1989 GMC van. What causes the front disk brakes not to release completely after taking you foot off? The dragging is causing a lot of heat and touching the disk will burn your skin. Other than reduced mileage is this dangerous, will it cause bearing problems? The brakes do work fine? What is the fix?
A very short list:
-sticking caliper
-brake flex line rotten on inside
-crimped hardline
-bad proportioning valve
-ABS module problem
-master cylinder problem
-caliper bracket misalignment
-caliper slider sticking
Is this dangerous? Yes, the brake will eventually fail . . . maybe no brakes or maybe freeze stuck. The brakes DO NOT work fine . . . you are driving a dangerous vehicle. Forget the bearing issue . . . find a rebuilt caliper (loaded) and change BOTH sides, bleed your brakes, and post back. Busted has posted several other problems which might be the cause . . . my bet is on the caliper. Rocketman
“Other than reduced mileage” - mileage will be significantly reduced, not great in big van already.

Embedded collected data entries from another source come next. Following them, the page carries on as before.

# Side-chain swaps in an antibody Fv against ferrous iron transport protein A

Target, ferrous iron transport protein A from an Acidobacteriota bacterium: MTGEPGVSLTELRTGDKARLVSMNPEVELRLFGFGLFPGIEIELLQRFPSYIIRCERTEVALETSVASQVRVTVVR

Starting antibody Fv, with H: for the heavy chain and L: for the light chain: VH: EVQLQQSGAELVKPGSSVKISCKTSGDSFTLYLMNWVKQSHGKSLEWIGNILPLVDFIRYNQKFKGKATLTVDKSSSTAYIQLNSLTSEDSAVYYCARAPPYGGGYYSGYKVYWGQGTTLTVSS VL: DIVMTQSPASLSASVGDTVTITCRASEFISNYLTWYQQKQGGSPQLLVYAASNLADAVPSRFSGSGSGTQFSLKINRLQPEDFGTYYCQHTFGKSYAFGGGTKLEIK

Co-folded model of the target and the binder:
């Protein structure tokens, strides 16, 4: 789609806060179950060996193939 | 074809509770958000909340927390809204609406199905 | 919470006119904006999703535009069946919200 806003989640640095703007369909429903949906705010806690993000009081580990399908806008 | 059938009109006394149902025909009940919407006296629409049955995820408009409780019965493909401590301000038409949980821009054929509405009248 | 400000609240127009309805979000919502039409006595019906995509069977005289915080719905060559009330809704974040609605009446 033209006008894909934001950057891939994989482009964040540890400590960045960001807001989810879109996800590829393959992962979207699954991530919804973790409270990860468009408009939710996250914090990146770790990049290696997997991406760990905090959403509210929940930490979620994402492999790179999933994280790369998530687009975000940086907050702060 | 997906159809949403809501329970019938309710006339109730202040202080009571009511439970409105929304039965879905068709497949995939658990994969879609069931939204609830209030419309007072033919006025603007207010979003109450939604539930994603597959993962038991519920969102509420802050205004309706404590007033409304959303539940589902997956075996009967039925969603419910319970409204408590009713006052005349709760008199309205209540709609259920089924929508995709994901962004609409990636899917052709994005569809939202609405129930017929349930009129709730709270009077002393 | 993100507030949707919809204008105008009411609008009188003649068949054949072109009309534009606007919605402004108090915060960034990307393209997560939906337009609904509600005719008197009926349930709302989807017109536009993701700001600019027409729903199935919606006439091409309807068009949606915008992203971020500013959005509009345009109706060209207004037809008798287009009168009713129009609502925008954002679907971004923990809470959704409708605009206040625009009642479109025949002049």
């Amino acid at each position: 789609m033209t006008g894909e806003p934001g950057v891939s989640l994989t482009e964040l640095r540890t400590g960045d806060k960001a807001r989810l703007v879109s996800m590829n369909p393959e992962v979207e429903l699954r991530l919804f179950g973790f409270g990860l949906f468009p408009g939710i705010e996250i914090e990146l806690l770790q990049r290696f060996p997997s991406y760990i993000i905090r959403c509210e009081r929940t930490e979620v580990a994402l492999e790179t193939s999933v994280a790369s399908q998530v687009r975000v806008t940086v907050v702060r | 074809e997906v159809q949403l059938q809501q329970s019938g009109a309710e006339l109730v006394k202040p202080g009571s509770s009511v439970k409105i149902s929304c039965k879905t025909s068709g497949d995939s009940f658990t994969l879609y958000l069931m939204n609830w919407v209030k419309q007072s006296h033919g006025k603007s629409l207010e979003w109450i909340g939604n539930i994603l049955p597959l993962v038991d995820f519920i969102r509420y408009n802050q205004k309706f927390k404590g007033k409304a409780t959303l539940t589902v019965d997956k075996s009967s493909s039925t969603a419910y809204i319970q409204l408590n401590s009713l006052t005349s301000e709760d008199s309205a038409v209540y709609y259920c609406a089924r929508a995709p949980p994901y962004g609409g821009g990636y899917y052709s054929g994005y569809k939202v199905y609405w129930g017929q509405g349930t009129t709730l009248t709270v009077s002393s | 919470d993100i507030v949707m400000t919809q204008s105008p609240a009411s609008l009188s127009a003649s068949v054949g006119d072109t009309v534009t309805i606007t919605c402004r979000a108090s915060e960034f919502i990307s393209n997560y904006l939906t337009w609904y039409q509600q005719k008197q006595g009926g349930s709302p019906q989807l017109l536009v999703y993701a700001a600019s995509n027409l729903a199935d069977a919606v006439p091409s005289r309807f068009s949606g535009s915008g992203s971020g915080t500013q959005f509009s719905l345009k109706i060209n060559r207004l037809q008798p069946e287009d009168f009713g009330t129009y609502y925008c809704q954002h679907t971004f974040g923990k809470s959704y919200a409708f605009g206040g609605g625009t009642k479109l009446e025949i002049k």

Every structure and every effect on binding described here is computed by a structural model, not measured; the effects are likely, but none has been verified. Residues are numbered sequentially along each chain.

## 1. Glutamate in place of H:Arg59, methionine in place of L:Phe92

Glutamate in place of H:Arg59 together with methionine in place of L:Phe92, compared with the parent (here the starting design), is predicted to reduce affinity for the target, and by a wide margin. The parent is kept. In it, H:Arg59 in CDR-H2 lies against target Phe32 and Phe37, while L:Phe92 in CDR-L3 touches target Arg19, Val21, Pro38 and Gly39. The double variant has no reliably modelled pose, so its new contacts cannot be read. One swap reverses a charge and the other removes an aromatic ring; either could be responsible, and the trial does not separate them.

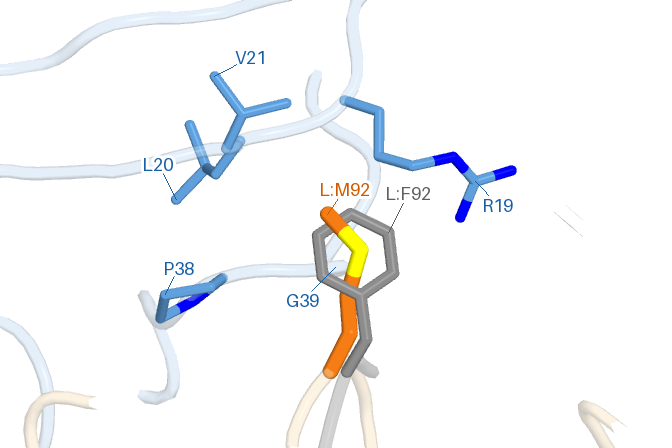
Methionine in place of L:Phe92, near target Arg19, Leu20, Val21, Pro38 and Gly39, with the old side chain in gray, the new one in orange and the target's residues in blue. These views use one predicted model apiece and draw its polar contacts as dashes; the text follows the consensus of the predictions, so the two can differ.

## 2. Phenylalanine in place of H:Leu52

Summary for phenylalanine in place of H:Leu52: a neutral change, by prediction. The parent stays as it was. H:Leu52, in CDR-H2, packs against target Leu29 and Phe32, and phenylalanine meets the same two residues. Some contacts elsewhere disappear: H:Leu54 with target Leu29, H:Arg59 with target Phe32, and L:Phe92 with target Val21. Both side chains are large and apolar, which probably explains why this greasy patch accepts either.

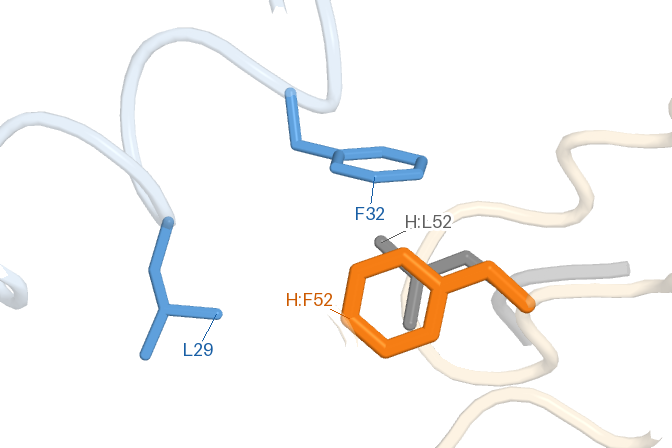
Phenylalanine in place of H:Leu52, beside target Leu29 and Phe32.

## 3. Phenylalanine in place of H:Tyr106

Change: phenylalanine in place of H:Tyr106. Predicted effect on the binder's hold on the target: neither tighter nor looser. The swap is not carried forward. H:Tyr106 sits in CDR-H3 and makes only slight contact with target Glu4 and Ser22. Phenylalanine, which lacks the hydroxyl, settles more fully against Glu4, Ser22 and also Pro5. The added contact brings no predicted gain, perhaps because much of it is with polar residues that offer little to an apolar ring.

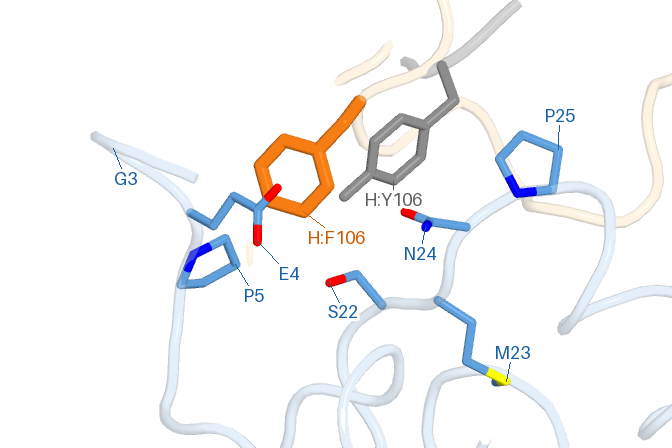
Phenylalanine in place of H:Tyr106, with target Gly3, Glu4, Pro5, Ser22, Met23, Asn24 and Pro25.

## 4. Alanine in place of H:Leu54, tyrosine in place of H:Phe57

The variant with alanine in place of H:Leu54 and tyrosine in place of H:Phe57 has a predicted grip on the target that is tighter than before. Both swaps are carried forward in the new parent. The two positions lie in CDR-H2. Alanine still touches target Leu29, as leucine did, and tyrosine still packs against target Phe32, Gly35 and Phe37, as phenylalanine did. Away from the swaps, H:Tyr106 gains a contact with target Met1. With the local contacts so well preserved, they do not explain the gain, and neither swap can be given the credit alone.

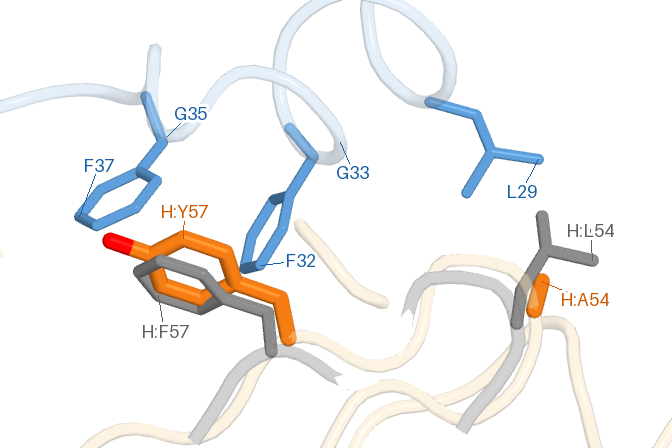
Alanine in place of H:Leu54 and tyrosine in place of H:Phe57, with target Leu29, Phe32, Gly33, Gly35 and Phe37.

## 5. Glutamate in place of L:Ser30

“is this dangerous?” Yes, very! Hot brakes will fade. This means when you need to stop your big car it won’t.
“will it cause bearing problems?” Probably. Hot brakes mean hot wheels which means hot bearings which means thinned out grease. Heat and lack of grease is what burns out bearings.
“The brakes do work fine?” Is this a question? The brakes will stop you, but they will not perform well in emergency situations and will not do well going down long hills.
“What is the fix?” Get the brakes examined to find the real problem. The calipers are not releasing the pads off the disks. Could be dirt in calipers and one or several of the items listed by BustedKnuckles above. At the least you are going to need new pads, likely new rotors, and rebuilt calipers and that’s if it is a relatively simple problem. You probably just need a good brake job on the front wheels, and get the rear drums checked out too.
The caliper piston seals promotes piston retraction,weakness here can be the cause of the piston not retracting that little bit it needs to.
I would make sure everything external is cleaned and lubed (cost you only time). Replacement parts would be the rubber hoses,two calipers,and a brake fluid flush(suck all the fluid you can out of the resivoir with turkey baster, refill and let calipers gravity bleed). Dont push any dirty fluid back into the system when you have to push the piston back a little,open the bleeder.
I call any brake concern “dangerous” because I want people to take system problems seriously. Extreme condition,melt the bearing grease.
It does sound like you still have the option of simply re-using your rotors and pads. How about taking this oppourtunity to do a full bearing repack (clean out all the old grease in the rotor hub) and make sure the rears are adjusted fully,whens the last time you checked them?